TO DO. From the entries that follow, gather each line holding the word "every".

╔══

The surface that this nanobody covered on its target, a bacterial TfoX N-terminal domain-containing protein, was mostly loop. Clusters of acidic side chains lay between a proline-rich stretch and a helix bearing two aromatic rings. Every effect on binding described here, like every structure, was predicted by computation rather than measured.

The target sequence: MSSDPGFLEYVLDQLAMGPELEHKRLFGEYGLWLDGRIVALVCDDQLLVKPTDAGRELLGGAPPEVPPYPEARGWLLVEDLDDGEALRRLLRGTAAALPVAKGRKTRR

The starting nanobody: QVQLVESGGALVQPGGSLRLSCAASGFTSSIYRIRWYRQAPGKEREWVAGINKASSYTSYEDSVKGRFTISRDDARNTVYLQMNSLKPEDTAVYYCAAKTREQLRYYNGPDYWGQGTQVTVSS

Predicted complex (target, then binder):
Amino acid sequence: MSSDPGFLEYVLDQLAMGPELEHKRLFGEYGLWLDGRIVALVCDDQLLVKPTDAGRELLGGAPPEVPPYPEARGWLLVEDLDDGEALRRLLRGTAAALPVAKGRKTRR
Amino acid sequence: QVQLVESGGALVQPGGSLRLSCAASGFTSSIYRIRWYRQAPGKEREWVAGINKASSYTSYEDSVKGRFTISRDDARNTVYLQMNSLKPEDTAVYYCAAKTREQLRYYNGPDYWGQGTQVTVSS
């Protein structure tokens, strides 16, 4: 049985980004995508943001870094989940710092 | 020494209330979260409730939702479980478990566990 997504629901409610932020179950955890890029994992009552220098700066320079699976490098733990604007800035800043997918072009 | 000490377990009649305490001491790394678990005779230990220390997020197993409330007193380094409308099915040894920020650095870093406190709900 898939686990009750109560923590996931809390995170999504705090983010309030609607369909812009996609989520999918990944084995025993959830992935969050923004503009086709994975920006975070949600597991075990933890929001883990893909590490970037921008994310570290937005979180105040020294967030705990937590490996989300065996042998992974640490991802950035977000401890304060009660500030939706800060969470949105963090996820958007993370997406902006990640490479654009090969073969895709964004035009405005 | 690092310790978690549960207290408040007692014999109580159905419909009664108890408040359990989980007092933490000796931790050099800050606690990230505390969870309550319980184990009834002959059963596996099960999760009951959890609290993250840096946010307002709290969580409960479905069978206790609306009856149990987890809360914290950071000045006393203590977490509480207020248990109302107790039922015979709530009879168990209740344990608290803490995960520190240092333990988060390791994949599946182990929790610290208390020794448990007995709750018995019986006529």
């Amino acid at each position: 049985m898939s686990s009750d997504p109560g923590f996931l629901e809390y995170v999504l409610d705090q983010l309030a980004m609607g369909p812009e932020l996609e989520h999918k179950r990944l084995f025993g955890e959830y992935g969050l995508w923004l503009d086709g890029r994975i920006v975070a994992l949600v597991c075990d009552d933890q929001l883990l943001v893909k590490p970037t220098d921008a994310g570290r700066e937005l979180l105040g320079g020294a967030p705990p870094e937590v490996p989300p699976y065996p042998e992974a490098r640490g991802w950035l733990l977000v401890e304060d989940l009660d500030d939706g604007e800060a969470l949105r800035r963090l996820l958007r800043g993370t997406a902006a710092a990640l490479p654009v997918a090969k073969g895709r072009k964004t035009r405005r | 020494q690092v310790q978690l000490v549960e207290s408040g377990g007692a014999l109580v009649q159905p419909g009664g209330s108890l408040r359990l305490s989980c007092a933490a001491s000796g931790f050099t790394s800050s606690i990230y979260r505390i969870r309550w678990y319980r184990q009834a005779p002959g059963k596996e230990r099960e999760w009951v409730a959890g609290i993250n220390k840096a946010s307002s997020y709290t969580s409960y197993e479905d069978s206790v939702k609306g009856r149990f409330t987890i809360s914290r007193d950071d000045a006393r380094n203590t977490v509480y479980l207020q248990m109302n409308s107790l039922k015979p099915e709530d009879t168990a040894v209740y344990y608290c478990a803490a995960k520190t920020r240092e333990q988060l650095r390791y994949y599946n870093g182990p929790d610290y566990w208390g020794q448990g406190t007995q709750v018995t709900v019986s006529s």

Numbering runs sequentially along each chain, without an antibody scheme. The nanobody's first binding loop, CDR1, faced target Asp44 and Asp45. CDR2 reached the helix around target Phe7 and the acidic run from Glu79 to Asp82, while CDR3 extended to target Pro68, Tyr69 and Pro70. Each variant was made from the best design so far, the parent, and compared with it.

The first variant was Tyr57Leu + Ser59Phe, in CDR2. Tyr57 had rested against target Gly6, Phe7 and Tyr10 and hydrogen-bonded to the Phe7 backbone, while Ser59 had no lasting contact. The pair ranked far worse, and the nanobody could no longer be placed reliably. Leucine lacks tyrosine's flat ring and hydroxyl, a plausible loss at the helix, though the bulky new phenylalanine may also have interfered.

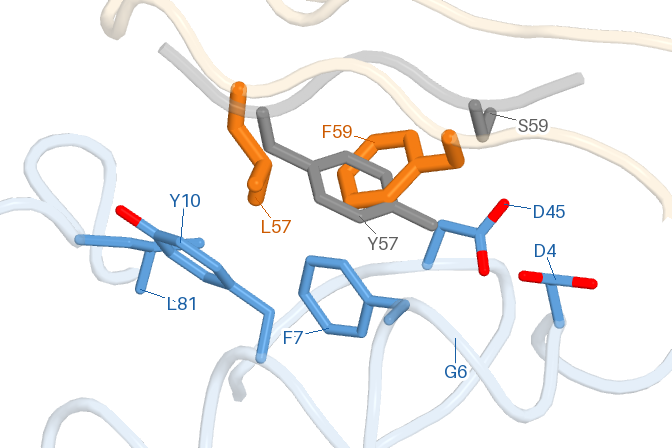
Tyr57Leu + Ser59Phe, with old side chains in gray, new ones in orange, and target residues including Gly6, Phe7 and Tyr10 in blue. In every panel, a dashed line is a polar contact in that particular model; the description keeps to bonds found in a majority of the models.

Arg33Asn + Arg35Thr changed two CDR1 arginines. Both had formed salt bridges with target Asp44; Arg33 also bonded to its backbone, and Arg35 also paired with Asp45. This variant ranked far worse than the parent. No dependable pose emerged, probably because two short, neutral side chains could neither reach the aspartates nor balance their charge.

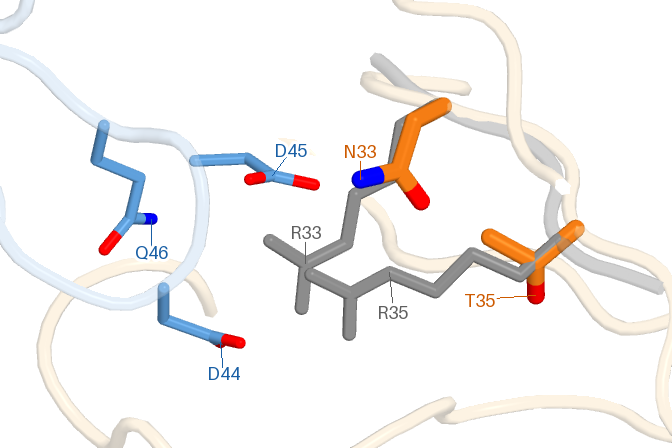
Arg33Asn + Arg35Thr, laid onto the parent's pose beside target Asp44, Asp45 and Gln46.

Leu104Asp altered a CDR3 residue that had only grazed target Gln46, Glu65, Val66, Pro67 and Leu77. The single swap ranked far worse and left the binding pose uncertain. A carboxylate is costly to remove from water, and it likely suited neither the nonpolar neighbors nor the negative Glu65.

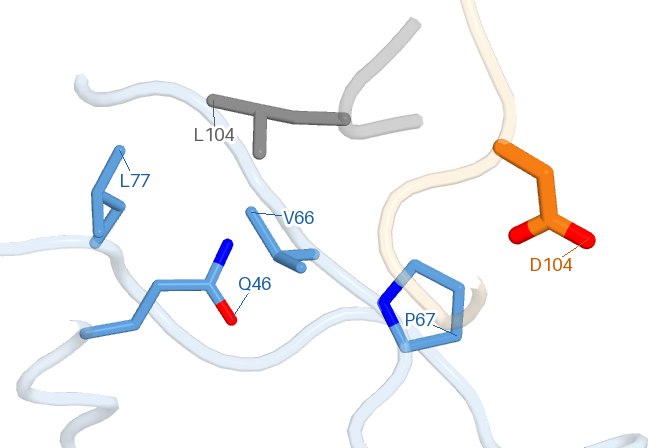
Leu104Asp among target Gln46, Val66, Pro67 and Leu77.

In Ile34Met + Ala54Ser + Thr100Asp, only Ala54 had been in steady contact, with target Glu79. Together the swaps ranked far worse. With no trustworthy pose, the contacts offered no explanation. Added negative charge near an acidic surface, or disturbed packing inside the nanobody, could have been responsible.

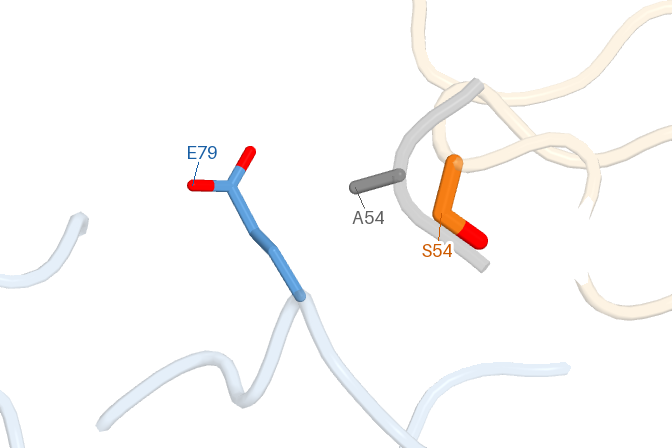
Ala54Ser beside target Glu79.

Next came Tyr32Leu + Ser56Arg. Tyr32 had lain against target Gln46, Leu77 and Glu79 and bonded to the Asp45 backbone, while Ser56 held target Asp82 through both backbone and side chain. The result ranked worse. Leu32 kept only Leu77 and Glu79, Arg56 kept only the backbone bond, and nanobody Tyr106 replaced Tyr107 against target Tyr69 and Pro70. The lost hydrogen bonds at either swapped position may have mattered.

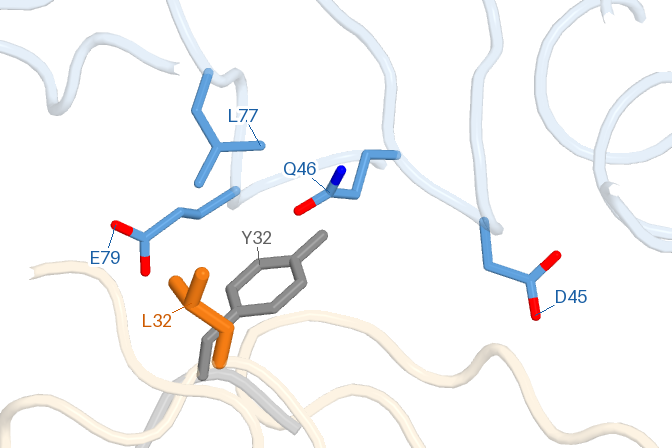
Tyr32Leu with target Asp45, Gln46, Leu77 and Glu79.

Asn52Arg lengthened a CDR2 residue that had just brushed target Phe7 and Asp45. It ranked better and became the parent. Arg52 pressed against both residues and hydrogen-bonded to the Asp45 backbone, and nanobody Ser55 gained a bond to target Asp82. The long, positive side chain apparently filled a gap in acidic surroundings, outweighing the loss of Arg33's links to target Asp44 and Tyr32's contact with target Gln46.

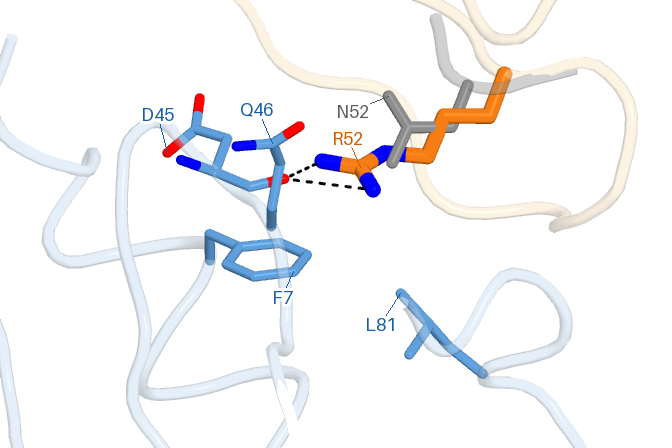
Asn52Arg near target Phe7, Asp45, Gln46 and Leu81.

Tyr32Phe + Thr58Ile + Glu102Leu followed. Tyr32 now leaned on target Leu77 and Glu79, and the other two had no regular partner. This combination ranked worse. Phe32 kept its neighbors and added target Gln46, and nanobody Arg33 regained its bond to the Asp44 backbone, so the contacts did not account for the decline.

╚══

TASK RESULT.
The surface that this nanobody covered on its target, a bacterial TfoX N-terminal domain-containing protein, was mostly loop. Clusters of acidic side chains lay between a proline-rich stretch and a helix bearing two aromatic rings. Every effect on binding described here, like every structure, was predicted by computation rather than measured.
Tyr57Leu + Ser59Phe, with old side chains in gray, new ones in orange, and target residues including Gly6, Phe7 and Tyr10 in blue. In every panel, a dashed line is a polar contact in that particular model; the description keeps to bonds found in a majority of the models.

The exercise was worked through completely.